While prices of products coming out of Chinese factories are not falling as fast as the price of shares of the Shanghai Stock Exchange, they have been falling for much longer, they show no signs of ending this trend and are actually causing much more pain in the real economy today than the gyrations of the stock market.

Factory prices in China have been falling now for nearly 4 years. The most recent number, for June 2015, showed an annualized pace of decline of 4.8% Keep that up for a few years and unless you change your business model or your raw materials and other inputs show equally rapid decline in prices you will find your profits disappearing faster than the wine at a Chinese banquet. And indeed in some industries that is the case today.

The root cause is an overshoot in capacity. As growth in domestic and export demand slowed, too many companies were showered with capital and they spent it building more capacity. This behavior was almost inevitable given the land grab mentality of many private sector and state owned enterprise entrepreneurs. If you don’t get to #1 by size and then stay there, what chance would you have of winning in the long term – this was the mantra of many. As provinces competed with each other to be home to the winner, they contributed to the over capacity by encouraging and even financing their local champion to overinvest.

So what are China’s entrepreneurs doing when faced with this?

The weak, the slow, the inflexible who are unable to adapt and change at pace at undergoing a slow decline. Continuous belt tightening and cost cutting, failed attempts at diversification, using capital to keep the business going rather than to expand capacity. However they tend not to disappear, they still produce, often using marginal prices to sell their output, sustaining the downward pressure on prices. This remains the largest segment of companies.

The adapters embrace change and in particular are embracing functional expertise as a way to change their game, genuinely reducing costs and enhancing speed to market. Historically, many Chinese companies have simply ignored the potential of operational excellence to improve efficiency. Today the best are looking at everything from getting more out of their existing capacity in the factory, tightening up supply chains, improving energy, water, heat efficiencies through a more scientific approach. We are seeing 20-30% improvements, so poor have prior operations been. It is not just in operations that we see the change.

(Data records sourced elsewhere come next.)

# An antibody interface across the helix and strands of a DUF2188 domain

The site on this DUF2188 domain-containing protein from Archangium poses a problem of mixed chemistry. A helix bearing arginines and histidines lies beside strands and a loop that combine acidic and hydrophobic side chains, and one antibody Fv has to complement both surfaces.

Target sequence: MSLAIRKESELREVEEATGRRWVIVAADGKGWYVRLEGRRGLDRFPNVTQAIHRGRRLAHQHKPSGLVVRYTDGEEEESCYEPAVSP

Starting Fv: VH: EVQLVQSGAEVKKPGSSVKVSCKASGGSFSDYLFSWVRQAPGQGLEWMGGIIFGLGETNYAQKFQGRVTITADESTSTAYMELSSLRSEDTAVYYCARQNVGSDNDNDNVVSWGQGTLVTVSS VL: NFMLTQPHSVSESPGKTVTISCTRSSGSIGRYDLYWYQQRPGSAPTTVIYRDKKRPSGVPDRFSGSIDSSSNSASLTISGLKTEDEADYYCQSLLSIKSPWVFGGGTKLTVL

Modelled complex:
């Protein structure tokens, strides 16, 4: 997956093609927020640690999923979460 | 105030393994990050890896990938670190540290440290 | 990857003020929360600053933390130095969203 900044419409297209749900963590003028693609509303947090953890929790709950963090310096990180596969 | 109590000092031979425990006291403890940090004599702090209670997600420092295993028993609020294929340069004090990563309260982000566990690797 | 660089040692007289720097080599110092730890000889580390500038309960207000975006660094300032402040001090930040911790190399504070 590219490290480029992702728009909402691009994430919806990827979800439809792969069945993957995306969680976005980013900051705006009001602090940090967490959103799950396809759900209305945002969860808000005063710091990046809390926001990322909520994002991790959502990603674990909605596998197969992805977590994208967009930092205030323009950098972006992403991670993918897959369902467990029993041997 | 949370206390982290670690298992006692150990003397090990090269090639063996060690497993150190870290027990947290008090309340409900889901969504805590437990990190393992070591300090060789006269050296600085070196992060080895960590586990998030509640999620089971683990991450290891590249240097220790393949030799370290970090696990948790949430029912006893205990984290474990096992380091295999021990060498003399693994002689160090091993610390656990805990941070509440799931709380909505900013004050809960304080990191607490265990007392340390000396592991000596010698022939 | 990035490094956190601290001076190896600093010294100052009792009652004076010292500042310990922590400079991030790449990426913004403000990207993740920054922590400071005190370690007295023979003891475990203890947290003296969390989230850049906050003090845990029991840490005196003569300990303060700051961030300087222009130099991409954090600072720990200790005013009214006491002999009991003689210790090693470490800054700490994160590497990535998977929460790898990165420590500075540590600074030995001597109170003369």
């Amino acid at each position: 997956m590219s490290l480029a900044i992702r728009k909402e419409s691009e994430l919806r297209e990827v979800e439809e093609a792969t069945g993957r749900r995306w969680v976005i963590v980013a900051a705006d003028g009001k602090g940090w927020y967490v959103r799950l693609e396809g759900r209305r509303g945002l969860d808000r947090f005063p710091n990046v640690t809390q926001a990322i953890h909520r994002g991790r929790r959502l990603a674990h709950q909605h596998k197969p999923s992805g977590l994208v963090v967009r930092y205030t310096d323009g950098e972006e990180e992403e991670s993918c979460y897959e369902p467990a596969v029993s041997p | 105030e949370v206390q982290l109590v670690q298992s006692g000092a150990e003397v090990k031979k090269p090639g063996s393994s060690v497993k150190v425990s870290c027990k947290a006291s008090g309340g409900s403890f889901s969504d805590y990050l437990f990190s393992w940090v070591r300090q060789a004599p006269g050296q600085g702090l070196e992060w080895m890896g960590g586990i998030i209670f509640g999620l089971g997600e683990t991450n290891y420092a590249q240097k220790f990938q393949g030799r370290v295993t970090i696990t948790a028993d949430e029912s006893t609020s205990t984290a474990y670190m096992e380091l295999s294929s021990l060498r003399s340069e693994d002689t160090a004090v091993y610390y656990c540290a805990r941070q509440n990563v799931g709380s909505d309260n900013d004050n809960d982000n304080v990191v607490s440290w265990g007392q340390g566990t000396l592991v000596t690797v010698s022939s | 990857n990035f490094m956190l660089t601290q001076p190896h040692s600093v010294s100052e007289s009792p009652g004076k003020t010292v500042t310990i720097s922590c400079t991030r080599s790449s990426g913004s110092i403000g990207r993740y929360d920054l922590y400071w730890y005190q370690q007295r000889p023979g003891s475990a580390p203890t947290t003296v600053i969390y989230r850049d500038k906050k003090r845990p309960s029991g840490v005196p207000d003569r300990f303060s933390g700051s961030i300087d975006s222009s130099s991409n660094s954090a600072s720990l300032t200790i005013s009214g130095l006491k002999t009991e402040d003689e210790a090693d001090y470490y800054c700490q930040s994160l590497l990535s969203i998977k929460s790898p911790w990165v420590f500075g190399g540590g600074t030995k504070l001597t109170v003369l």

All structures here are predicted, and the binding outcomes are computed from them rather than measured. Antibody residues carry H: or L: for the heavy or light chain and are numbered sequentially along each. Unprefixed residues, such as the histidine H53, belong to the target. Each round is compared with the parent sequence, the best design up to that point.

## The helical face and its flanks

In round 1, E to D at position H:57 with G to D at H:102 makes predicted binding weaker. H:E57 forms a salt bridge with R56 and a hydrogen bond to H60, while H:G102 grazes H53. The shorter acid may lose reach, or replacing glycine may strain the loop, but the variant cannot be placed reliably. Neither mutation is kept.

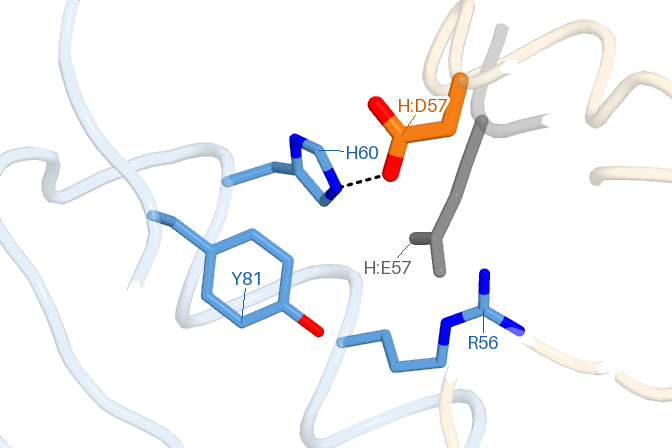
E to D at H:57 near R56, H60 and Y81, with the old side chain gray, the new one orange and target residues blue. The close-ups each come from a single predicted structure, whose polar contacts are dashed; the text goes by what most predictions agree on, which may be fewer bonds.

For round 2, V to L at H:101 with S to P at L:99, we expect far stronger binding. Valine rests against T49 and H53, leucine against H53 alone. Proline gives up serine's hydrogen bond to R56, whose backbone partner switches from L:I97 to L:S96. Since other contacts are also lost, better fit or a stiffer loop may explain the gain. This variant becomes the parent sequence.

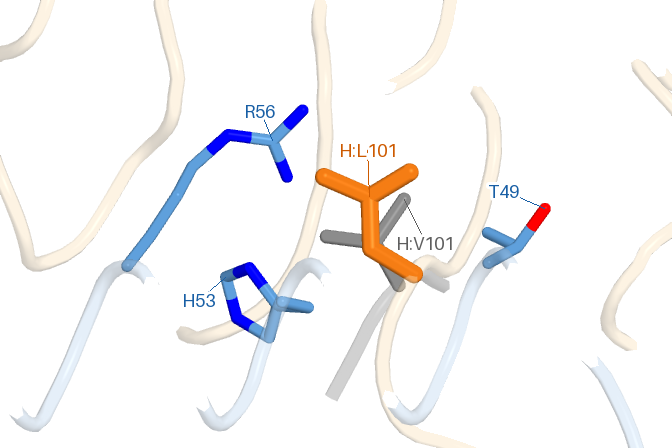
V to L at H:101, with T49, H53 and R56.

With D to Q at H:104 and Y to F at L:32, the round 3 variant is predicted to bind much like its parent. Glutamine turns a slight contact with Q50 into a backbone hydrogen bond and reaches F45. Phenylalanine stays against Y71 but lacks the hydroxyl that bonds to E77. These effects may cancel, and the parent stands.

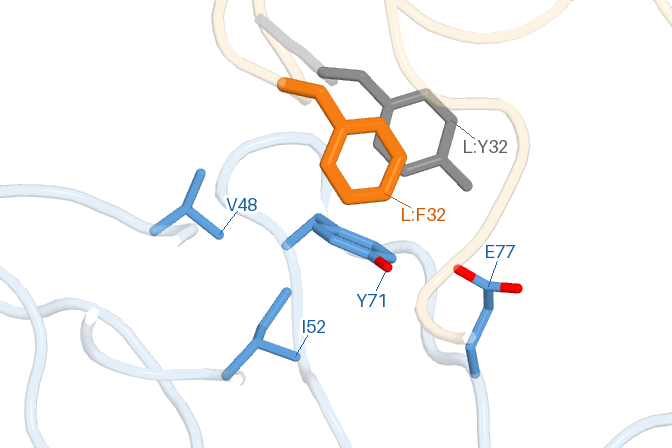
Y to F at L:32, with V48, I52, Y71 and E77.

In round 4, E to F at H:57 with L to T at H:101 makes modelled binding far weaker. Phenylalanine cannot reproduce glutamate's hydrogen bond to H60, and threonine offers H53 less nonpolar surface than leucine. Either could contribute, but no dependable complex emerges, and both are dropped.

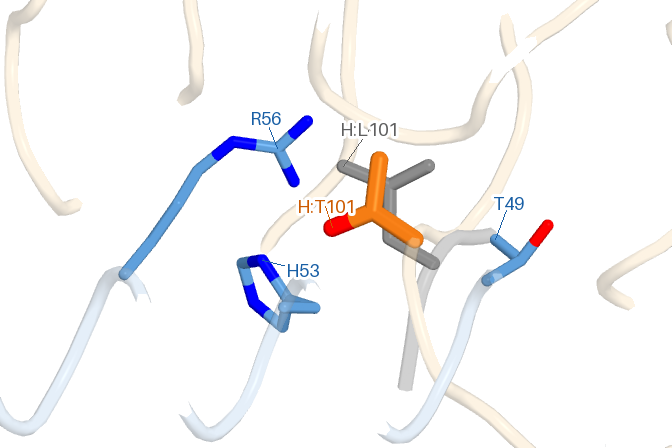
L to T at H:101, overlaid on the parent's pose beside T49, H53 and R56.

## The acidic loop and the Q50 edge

It is also true in information technology, where Chinese companies typically underspent their international peers by 50%. Using IT to further enhance operations, to get faster and better customer insights and to work more effectively with suppliers are hallmarks of these adaptive companies. Finally, a more scientific approach to marketing is generating superior insights and greater impact. Often by working closely with China’s largest internet companies, adapters are getting a level of instant insight on actual and potential customers that they have never had before.

These companies are the ones that we should worry about as the next wave of competition from China. They already produced a good enough (and sometimes very good) quality of product. But multinationals often could win against them through their superior functional expertise that delivered better value to the customer. As Chinese entrepreneurs finally master excellence from marketing to IT to operations they become much more threatening competitors both in China and beyond. These companies have always believed in change, in reinvention and this is simply the next change in their journey.

Others, the immediate internationalizers, have simply sought to continue to grow by applying the techniques that applied successfully in China abroad. They put their China product into international markets and see what works and what does not. They tend not to realize that the damage that a poor first impression can make in more mature markets, that customers are much less willing to give a second or third chance to a manufacturer who disappoints them the first time round.

Slowly this downward pressure on prices is changing Chinese companies for the better. The winners are completing their evolution to world class on all key dimensions and are becoming ready to be threats to multinationals anywhere in the world, not just China. There are though two major transitional side effects. One is that we will continue to see marginal product exported from China that will continue to hold back the “Made in China” brand. The second is that there will inevitably be loss of jobs in China. Even the best companies may need fewer people as they become more efficient and the poorer performers will gradually downsize to reduce their costs.

Great pain across the board but its an economy wide case of “what doesn’t kill you will make you stronger”. Silently there will be many of the former and much more noisily a few of the latter.